▶ **To do**: Give every line below again, exactly.

▶ **Source information**:

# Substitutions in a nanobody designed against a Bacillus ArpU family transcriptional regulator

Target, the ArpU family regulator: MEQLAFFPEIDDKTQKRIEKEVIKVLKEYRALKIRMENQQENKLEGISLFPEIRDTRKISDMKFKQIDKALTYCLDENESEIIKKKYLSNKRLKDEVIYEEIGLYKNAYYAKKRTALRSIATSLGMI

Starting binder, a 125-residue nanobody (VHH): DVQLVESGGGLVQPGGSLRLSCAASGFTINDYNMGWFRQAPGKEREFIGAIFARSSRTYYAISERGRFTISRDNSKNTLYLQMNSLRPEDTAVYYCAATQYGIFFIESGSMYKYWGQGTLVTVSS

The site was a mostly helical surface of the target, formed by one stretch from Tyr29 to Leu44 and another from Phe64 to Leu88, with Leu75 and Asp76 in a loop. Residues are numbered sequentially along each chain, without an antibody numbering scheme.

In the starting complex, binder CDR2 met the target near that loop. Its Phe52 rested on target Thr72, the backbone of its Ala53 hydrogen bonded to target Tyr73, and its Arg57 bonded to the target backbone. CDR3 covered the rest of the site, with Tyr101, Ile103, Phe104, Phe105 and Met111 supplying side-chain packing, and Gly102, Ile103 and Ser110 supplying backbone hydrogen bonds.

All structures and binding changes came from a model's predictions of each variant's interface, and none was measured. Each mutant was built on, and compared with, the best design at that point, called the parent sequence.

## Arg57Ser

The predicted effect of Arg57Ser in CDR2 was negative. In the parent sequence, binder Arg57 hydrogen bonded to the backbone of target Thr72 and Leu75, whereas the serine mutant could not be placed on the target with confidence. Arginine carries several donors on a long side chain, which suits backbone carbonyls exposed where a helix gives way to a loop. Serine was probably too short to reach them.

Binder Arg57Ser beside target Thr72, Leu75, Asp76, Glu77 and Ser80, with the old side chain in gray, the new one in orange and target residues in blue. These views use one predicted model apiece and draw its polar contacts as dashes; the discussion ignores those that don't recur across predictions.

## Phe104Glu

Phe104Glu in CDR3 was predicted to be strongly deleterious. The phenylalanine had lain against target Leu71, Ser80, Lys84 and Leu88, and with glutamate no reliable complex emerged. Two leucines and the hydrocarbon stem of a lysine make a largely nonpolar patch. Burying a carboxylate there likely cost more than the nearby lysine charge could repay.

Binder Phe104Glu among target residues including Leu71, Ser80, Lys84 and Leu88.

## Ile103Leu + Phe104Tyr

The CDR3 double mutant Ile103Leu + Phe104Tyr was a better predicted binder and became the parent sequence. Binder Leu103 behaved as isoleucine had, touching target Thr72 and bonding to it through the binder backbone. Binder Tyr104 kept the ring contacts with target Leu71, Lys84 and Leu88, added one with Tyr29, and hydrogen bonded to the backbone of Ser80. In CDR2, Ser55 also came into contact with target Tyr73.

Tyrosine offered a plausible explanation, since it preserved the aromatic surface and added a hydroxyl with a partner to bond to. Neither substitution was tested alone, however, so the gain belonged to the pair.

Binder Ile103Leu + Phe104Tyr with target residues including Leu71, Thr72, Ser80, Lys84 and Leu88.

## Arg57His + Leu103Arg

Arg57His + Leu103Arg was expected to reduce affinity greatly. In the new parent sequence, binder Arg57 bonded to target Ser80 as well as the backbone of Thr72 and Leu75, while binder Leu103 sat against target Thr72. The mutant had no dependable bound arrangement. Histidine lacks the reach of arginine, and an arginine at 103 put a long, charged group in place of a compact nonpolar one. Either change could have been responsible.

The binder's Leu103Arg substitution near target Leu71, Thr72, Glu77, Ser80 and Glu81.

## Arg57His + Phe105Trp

▶ **Output**:
# Substitutions in a nanobody designed against a Bacillus ArpU family transcriptional regulator

Target, the ArpU family regulator: MEQLAFFPEIDDKTQKRIEKEVIKVLKEYRALKIRMENQQENKLEGISLFPEIRDTRKISDMKFKQIDKALTYCLDENESEIIKKKYLSNKRLKDEVIYEEIGLYKNAYYAKKRTALRSIATSLGMI

Starting binder, a 125-residue nanobody (VHH): DVQLVESGGGLVQPGGSLRLSCAASGFTINDYNMGWFRQAPGKEREFIGAIFARSSRTYYAISERGRFTISRDNSKNTLYLQMNSLRPEDTAVYYCAATQYGIFFIESGSMYKYWGQGTLVTVSS

The site was a mostly helical surface of the target, formed by one stretch from Tyr29 to Leu44 and another from Phe64 to Leu88, with Leu75 and Asp76 in a loop. Residues are numbered sequentially along each chain, without an antibody numbering scheme.

In the starting complex, binder CDR2 met the target near that loop. Its Phe52 rested on target Thr72, the backbone of its Ala53 hydrogen bonded to target Tyr73, and its Arg57 bonded to the target backbone. CDR3 covered the rest of the site, with Tyr101, Ile103, Phe104, Phe105 and Met111 supplying side-chain packing, and Gly102, Ile103 and Ser110 supplying backbone hydrogen bonds.

All structures and binding changes came from a model's predictions of each variant's interface, and none was measured. Each mutant was built on, and compared with, the best design at that point, called the parent sequence.

## Arg57Ser

The predicted effect of Arg57Ser in CDR2 was negative. In the parent sequence, binder Arg57 hydrogen bonded to the backbone of target Thr72 and Leu75, whereas the serine mutant could not be placed on the target with confidence. Arginine carries several donors on a long side chain, which suits backbone carbonyls exposed where a helix gives way to a loop. Serine was probably too short to reach them.

Binder Arg57Ser beside target Thr72, Leu75, Asp76, Glu77 and Ser80, with the old side chain in gray, the new one in orange and target residues in blue. These views use one predicted model apiece and draw its polar contacts as dashes; the discussion ignores those that don't recur across predictions.

## Phe104Glu

Phe104Glu in CDR3 was predicted to be strongly deleterious. The phenylalanine had lain against target Leu71, Ser80, Lys84 and Leu88, and with glutamate no reliable complex emerged. Two leucines and the hydrocarbon stem of a lysine make a largely nonpolar patch. Burying a carboxylate there likely cost more than the nearby lysine charge could repay.

Binder Phe104Glu among target residues including Leu71, Ser80, Lys84 and Leu88.

## Ile103Leu + Phe104Tyr

The CDR3 double mutant Ile103Leu + Phe104Tyr was a better predicted binder and became the parent sequence. Binder Leu103 behaved as isoleucine had, touching target Thr72 and bonding to it through the binder backbone. Binder Tyr104 kept the ring contacts with target Leu71, Lys84 and Leu88, added one with Tyr29, and hydrogen bonded to the backbone of Ser80. In CDR2, Ser55 also came into contact with target Tyr73.

Tyrosine offered a plausible explanation, since it preserved the aromatic surface and added a hydroxyl with a partner to bond to. Neither substitution was tested alone, however, so the gain belonged to the pair.

Binder Ile103Leu + Phe104Tyr with target residues including Leu71, Thr72, Ser80, Lys84 and Leu88.

## Arg57His + Leu103Arg

Arg57His + Leu103Arg was expected to reduce affinity greatly. In the new parent sequence, binder Arg57 bonded to target Ser80 as well as the backbone of Thr72 and Leu75, while binder Leu103 sat against target Thr72. The mutant had no dependable bound arrangement. Histidine lacks the reach of arginine, and an arginine at 103 put a long, charged group in place of a compact nonpolar one. Either change could have been responsible.

The binder's Leu103Arg substitution near target Leu71, Thr72, Glu77, Ser80 and Glu81.

## Arg57His + Phe105Trp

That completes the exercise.